Не знаю, где начинать общаться с людьми. В курилке никого не бывает, да и место это держится на единственной курящей девушке. Она из карантинной зоны (то есть ей нельзя покидать палату), но покурить – это святое. Она часто плачет, к ней уже несколько раз вызывали врачей. В первый раз она заплакала, когда ей запретили держать у себя запечатанное приготовленное филе. Она воевала с медсестрами, говорила о том, что никакого белка тут нет, что все питание стоит на углеводах (так и есть, от здорового меню тут только название), но эта война была проиграна заранее.

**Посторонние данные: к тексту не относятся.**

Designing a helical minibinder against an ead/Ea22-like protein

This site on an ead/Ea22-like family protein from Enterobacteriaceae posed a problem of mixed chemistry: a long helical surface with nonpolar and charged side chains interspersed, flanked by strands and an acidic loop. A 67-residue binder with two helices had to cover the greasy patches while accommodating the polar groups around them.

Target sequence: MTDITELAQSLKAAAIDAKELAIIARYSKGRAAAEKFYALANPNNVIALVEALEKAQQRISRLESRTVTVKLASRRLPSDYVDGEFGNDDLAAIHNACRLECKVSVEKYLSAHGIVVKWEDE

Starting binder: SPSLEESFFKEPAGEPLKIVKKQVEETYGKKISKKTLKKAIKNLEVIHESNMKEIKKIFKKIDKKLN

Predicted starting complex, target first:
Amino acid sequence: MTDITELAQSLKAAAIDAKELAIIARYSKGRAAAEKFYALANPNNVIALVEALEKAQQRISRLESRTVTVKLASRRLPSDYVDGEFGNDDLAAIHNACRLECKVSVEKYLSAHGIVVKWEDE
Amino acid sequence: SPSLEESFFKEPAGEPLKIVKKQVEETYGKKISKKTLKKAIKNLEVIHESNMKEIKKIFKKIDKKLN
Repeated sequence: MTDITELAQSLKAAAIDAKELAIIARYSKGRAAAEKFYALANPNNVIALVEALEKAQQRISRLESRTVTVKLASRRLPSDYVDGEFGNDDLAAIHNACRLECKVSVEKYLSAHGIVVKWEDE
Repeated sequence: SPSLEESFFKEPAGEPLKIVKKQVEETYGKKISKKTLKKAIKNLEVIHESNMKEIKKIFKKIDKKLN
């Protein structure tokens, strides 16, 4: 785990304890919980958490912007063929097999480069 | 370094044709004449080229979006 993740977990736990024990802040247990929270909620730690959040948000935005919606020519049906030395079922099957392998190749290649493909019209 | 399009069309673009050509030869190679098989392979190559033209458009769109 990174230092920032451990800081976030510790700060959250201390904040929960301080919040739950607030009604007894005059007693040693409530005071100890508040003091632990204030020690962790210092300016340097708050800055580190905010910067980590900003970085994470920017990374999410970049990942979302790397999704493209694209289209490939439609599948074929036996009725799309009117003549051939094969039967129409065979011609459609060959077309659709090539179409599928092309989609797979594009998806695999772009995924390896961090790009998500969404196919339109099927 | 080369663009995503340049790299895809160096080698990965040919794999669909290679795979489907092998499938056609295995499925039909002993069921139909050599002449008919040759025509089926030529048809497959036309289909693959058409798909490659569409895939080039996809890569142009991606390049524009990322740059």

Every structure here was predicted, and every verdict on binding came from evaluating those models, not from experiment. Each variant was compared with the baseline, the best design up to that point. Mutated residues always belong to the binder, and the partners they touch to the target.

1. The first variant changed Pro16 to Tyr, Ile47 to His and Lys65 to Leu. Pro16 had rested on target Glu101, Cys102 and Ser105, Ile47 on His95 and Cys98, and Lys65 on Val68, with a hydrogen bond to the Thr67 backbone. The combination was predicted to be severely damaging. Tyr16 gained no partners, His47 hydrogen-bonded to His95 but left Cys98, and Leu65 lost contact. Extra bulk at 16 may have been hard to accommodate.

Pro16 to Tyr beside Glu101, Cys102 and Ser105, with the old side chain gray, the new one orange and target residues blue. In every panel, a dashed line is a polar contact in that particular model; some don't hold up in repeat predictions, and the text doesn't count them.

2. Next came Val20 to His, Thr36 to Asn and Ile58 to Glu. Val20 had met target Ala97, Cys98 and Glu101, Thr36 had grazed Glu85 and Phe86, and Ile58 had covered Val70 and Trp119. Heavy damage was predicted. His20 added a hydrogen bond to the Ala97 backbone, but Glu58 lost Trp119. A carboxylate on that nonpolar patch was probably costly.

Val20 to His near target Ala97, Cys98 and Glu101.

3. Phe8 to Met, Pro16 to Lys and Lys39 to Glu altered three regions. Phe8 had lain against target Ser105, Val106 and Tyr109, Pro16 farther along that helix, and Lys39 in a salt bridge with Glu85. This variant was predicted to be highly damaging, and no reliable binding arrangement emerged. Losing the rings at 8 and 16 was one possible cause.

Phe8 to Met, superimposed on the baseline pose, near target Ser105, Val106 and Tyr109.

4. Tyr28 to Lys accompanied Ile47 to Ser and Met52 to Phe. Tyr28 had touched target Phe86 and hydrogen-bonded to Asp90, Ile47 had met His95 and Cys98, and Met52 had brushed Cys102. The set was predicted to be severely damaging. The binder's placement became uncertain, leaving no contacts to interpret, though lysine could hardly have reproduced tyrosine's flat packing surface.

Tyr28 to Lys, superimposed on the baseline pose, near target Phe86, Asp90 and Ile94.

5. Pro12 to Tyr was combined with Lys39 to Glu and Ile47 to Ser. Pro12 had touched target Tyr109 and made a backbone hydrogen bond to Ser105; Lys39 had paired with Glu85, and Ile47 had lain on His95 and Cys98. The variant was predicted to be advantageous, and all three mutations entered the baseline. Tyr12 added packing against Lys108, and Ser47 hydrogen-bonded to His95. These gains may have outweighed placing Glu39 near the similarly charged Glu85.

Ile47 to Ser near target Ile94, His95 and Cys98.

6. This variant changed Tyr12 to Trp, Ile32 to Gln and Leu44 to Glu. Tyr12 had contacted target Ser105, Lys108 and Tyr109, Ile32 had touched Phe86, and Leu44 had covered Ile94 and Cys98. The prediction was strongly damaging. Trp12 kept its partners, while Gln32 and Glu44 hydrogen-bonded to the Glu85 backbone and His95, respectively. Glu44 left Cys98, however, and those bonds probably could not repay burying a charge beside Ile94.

Вообще я бы не хотела звучать пугающе, несмотря на все эти «выследила» и «наблюдая». Мне очень нравится узнавать, как ходят, думают, едят люди – как они вообще живут эту жизнь. Да и вообще кажется, что все обретает смысл, только если перевести это в сферу искусства.
8 мая
Так вышло, что я встретила ее, когда она только переуступила порог отделения. Наверняка ее кто-то провожал – сложно было представить, что она в одиночку донесла все эти сумки. Медсестра расположилась рядом с ней на диванчике и стала копаться в ее вещах. Спрятать ей, похоже, ничего не удалось.
А. – это та девушка из карантинной зоны, пытавшаяся отвоевать своё упакованное на производстве филе. Медсестра все изъяла, А. плакала.
В следующий раз я услышала о ней после тяжелой для неё второй ночи в больнице. Под покровом темноты она громко рыдала и просила вызвать к ней дежурного врача. Не знаю, что с ней было, она не захотела об этом говорить.
Знаю, что страдает она больше десяти лет. Она лежала во многих местах с хорошей репутацией, но ей сложно подобрать терапию, потому что любой препарат вызывает у неё худшие из возможных побочек.